Directions for this task:
Search the data for the word "from" and copy out every line that has it.
────────────────────────────────────────
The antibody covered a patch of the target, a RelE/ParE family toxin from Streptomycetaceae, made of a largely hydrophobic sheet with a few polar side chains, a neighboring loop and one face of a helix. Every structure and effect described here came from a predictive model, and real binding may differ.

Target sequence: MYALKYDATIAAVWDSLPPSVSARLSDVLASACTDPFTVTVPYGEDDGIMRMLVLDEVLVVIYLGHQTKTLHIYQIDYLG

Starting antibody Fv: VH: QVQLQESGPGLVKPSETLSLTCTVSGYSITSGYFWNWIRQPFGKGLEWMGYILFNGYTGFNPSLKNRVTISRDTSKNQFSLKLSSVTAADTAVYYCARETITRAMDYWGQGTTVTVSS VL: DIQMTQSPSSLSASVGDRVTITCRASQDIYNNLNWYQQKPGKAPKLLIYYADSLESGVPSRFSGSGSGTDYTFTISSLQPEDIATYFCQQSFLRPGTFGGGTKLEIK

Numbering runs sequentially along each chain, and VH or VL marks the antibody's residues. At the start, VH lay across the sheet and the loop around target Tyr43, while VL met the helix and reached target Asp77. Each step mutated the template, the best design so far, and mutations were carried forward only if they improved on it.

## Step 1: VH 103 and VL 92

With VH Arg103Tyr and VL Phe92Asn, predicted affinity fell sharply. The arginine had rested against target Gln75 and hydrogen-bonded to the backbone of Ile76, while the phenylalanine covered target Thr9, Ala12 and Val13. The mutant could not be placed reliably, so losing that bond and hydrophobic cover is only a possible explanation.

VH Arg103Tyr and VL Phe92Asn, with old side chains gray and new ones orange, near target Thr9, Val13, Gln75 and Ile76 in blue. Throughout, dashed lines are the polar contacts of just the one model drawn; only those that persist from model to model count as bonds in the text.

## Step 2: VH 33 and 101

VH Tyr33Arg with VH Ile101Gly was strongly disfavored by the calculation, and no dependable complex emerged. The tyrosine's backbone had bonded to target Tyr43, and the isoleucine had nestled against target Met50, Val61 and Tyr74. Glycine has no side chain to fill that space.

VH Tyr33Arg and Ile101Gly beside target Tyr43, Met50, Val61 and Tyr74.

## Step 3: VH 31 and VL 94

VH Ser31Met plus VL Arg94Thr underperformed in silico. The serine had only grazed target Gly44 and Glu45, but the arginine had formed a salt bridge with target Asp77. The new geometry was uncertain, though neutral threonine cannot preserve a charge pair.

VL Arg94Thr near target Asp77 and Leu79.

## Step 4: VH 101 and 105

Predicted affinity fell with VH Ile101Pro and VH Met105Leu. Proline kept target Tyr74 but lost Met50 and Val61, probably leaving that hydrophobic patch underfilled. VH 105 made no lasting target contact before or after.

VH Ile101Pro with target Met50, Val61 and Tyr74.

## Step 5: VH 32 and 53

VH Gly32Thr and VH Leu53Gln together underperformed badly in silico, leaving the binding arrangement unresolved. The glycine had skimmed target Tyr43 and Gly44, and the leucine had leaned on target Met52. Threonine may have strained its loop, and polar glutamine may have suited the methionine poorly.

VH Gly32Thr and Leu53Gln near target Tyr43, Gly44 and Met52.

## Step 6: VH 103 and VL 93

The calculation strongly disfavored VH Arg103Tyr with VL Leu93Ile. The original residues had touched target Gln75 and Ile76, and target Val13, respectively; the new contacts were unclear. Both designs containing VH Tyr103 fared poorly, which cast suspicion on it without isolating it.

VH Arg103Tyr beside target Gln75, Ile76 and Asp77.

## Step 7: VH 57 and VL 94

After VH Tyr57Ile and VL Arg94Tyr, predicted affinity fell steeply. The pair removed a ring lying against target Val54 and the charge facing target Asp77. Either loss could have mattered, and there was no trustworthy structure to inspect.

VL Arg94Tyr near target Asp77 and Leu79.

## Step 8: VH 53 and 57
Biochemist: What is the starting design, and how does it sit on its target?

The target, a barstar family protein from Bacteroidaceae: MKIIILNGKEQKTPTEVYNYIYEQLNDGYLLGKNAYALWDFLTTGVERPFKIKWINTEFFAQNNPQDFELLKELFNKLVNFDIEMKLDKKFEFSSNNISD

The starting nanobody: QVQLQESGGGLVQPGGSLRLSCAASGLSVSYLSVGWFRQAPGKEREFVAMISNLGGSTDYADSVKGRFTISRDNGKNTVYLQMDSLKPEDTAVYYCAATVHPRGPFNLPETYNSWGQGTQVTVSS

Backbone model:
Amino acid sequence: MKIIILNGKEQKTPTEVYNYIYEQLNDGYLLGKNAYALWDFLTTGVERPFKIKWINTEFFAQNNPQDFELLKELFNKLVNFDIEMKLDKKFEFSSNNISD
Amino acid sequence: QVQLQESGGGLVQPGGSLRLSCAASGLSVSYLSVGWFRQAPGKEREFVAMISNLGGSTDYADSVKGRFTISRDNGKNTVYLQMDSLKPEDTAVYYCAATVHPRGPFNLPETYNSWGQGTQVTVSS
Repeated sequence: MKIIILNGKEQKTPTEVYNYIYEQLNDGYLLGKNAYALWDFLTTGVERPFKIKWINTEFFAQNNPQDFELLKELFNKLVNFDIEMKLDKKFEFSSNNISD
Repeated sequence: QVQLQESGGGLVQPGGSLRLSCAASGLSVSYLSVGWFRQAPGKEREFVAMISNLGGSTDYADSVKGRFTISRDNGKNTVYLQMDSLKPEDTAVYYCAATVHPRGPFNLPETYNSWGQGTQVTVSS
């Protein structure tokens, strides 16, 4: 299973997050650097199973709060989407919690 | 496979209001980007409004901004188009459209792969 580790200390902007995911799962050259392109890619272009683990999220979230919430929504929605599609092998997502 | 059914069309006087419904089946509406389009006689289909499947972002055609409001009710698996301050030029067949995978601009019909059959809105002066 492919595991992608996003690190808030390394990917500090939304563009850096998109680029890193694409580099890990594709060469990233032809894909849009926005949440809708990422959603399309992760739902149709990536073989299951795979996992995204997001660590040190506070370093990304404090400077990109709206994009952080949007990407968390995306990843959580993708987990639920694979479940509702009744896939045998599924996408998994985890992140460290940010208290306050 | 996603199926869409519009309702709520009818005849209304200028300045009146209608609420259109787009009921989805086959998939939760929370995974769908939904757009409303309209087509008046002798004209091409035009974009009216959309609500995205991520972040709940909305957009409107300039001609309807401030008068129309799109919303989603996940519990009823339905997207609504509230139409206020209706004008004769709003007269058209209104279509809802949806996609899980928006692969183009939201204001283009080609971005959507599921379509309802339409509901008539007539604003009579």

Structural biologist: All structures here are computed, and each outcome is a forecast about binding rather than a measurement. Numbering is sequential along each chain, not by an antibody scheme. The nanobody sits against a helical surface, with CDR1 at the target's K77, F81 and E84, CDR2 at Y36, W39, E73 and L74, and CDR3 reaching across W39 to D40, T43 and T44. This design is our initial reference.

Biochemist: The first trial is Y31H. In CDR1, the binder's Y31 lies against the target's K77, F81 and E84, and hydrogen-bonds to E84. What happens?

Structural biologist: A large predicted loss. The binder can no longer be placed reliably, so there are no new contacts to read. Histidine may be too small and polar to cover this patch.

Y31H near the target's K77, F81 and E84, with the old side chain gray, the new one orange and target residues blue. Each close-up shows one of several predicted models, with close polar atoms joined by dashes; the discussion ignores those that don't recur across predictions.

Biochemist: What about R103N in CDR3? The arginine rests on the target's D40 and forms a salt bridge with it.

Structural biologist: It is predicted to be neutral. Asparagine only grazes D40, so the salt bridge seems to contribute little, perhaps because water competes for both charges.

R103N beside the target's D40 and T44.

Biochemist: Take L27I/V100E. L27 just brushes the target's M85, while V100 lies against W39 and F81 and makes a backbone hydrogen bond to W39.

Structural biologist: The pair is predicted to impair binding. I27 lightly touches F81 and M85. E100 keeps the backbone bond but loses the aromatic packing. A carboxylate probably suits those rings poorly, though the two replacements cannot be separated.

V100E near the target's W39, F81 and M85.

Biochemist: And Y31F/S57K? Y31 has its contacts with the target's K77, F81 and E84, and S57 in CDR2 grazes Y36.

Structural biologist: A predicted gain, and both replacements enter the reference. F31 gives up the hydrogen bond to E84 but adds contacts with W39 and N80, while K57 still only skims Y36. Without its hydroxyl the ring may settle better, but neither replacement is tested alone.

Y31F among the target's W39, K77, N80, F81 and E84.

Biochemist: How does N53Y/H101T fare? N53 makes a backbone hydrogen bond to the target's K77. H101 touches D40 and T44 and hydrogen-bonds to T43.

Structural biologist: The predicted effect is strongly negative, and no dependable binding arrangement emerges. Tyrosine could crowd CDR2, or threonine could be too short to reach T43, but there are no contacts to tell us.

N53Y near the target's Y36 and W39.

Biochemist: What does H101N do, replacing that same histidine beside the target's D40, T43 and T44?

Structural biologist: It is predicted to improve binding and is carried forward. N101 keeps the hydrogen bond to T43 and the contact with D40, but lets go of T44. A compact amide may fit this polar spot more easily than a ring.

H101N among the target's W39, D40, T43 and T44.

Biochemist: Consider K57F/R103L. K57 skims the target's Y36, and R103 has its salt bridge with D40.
────────────────────────────────────────
Output for this task:
The antibody covered a patch of the target, a RelE/ParE family toxin from Streptomycetaceae, made of a largely hydrophobic sheet with a few polar side chains, a neighboring loop and one face of a helix. Every structure and effect described here came from a predictive model, and real binding may differ.
VH Arg103Tyr and VL Phe92Asn, with old side chains gray and new ones orange, near target Thr9, Val13, Gln75 and Ile76 in blue. Throughout, dashed lines are the polar contacts of just the one model drawn; only those that persist from model to model count as bonds in the text.
The target, a barstar family protein from Bacteroidaceae: MKIIILNGKEQKTPTEVYNYIYEQLNDGYLLGKNAYALWDFLTTGVERPFKIKWINTEFFAQNNPQDFELLKELFNKLVNFDIEMKLDKKFEFSSNNISD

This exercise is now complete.